An example of a table to declare proposed areas of
competence is found in Table 1.
Many though not all of the above areas of competence have
definitions which currently exist and are accepted by the profession. For example:
Clinical |
- defined by CPA,
ABEP (American Board of Examiners in Psychology)
- CPA accreditation criteria for Clinical Programs/Internship |
Counselling |
- as above |
School |
- as above, plus the
Canadian/National Association of School Psychologists |
I/O |
- CPA (I/O section)
- ABEP |
Forensic |
- ABEP |
Clinical
Neuropsychology |
- CPA
-ABEP Accreditation |
In order further comply with the requirements of AIT,
the ongoing iterative process will focus on additional development of competency-based
strategies.
Workplan
In order to keep all stakeholders aware of the work
completed thus far and the proposed activities of the PSWAIT, a workplan has been
developed. It was determined that breaking the activities down into phases would simplify
communication regarding these activities.
Phase I began with a meeting held in Montreal from April
3-4, 1998. A set of general consensus items was developed by the workgroup as well as a
proposed modification of the Memoranda of Mutual Agreement (MMR). These were written into
minutes and presented at the June, 1998 CPAP meeting held in Edmonton. CPAP delegates were
asked to present the information to their respective organizations and provide feedback by
September 15, 1998. At the June CPAP meeting, the registrars from the Colleges of Ontario
and Alberta were added to the PSWAIT. Also during this period, a funding proposal, which
has undergone three revisions, was submitted to the federal government. A decision from
Human Resources Development Canada (HRDC) regarding funding has not yet been received.
Phase II began with a meeting in Ottawa on October 2-3,
1998. An analysis of the feedback from the CPAP members is compiled into the present
report. Three documents from this meeting are being prepared for consideration by the CPAP
members, the federal and provincial representatives, and CRHSPP. In addition to this
report, the minutes of the October meeting will be circulated by the end of October and
the latest version of the funding proposal will be sent out for approval by mid-October.
Feedback on the funding proposal is required as soon as possible in order that it might be
re-submitted to HRDC. The funding proposal has already been approved by CPAP delegates in
the past, but the revisions require approval.
Direct communication with all stakeholders by the PSWAIT
will occur by November 15, 1998 to answer any questions and it is hoped that formal
feedback on the report and minutes of the October meeting will be received by
mid-December.

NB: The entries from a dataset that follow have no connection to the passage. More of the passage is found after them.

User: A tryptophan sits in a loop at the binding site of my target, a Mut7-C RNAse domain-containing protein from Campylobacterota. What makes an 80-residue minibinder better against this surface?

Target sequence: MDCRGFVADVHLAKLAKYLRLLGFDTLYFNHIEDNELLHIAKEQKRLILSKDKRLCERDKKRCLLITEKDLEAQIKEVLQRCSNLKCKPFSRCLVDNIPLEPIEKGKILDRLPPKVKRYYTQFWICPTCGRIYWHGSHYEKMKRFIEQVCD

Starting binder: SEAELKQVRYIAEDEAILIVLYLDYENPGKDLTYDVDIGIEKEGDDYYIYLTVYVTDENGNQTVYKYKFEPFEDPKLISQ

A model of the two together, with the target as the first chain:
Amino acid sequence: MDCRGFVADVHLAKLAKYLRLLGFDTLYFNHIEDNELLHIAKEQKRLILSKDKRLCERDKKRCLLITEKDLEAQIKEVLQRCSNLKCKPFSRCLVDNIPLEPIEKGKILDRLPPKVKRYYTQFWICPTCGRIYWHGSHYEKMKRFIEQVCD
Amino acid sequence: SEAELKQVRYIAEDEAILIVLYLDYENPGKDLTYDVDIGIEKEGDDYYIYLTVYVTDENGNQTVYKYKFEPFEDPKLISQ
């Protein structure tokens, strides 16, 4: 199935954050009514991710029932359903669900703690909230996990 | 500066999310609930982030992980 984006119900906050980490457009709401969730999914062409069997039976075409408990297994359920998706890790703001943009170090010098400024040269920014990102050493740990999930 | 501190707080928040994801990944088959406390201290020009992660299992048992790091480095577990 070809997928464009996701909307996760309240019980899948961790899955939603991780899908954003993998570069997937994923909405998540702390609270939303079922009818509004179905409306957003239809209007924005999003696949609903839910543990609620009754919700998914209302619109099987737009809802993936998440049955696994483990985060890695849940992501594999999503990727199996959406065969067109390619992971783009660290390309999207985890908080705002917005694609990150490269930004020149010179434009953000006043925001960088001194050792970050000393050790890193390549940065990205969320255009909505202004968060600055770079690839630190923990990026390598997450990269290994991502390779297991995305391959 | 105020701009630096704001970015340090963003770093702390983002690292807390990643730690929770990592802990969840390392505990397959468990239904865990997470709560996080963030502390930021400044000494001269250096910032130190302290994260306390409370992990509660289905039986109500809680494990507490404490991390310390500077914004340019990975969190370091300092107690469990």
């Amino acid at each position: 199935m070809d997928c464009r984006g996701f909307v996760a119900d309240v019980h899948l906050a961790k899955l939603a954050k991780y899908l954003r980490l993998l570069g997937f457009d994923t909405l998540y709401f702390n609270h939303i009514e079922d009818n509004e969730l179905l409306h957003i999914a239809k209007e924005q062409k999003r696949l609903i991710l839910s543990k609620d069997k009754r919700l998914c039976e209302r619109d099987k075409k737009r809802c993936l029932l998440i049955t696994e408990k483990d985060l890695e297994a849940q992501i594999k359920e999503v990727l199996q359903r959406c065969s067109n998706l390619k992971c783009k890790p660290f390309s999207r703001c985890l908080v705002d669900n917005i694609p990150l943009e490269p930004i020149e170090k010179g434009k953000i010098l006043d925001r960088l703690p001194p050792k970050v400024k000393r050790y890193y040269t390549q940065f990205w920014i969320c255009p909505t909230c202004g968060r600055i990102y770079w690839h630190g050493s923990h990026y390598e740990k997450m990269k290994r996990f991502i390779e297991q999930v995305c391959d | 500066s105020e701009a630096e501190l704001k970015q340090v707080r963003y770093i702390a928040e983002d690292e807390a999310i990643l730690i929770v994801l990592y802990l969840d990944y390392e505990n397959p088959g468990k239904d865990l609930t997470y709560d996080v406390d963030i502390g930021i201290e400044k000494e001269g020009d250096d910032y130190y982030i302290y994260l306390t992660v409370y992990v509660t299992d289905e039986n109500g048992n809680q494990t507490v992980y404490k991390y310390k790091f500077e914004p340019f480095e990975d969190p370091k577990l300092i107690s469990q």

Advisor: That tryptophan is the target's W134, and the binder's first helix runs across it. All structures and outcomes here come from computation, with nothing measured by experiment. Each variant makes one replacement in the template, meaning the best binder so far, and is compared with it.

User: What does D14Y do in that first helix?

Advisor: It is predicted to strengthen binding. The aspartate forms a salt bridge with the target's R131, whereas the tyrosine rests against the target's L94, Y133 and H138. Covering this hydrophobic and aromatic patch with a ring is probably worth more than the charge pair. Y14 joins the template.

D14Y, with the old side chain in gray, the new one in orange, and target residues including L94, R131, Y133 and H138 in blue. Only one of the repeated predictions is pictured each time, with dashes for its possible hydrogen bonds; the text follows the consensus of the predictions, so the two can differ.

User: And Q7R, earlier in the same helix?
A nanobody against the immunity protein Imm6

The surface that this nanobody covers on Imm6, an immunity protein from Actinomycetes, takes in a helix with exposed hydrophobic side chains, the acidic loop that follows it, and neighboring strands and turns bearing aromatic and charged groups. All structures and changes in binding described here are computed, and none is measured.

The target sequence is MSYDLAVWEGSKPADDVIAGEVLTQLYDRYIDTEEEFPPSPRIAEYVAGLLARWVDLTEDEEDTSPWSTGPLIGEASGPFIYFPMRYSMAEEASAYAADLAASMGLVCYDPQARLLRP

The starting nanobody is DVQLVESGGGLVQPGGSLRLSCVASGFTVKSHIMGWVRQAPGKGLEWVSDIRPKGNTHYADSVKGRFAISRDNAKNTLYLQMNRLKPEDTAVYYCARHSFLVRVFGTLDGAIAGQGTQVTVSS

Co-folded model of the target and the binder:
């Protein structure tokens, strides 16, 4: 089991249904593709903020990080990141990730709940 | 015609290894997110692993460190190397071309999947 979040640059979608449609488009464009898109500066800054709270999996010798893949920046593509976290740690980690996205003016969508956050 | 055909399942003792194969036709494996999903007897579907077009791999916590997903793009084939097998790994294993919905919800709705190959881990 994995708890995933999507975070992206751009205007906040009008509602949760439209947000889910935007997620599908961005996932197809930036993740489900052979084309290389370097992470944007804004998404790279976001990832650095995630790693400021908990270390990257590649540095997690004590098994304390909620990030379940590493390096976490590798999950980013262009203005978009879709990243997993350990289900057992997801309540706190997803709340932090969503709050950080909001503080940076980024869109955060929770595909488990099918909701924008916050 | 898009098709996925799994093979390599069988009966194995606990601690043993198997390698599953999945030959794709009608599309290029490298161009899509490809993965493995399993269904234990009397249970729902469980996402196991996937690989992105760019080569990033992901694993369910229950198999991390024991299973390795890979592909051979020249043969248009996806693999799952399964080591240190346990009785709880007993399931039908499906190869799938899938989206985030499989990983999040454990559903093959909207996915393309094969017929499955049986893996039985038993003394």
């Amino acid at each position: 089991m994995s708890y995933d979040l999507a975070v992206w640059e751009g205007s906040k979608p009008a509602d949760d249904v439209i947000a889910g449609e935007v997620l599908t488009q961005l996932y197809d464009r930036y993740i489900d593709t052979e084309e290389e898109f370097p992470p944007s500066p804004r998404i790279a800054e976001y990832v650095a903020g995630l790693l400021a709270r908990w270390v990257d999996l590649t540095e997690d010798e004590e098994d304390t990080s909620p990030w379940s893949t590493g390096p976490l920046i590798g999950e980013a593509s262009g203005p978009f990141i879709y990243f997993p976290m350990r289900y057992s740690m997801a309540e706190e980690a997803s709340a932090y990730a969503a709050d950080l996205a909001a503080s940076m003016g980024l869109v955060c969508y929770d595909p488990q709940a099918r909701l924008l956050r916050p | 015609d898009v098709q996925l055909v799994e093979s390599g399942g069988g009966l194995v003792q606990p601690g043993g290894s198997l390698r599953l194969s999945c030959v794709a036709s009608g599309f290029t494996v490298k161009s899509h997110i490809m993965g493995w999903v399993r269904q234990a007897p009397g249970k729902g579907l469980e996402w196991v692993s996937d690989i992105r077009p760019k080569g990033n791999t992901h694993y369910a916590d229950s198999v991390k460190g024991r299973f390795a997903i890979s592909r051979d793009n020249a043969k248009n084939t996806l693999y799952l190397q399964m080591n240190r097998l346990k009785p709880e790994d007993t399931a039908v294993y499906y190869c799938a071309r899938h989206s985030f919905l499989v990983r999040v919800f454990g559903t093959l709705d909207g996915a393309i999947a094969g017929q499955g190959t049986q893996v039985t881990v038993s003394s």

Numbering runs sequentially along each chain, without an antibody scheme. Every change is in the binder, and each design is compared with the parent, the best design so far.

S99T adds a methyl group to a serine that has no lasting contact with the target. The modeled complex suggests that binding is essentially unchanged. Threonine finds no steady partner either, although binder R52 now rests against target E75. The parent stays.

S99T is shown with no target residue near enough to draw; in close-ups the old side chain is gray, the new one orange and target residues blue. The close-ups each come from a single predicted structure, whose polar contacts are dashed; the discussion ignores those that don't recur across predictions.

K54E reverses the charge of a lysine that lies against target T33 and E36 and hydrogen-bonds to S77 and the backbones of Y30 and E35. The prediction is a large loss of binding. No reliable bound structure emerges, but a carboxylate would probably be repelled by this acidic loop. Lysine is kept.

Feedback will be compiled and reproduced for discussion and amendment at the
January, 1999 CPAP meeting.
Simultaneously, federal and provincial representatives will
be kept informed of the progress made by the profession by making all documents available
to them as well as maintaining telephone contact.
Phase III will begin with the CPAP meeting in January where
CPAP members will be asked to provide direction to the PSWAIT. It has now become apparent
that solving the mobility issues within the profession of psychology can only been
achieved through an ongoing iterative model. Discussions and deliberations at CPAP will
determine the direction and the actions of the workgroup. An elaboration of the subsequent
steps will be developed at that time.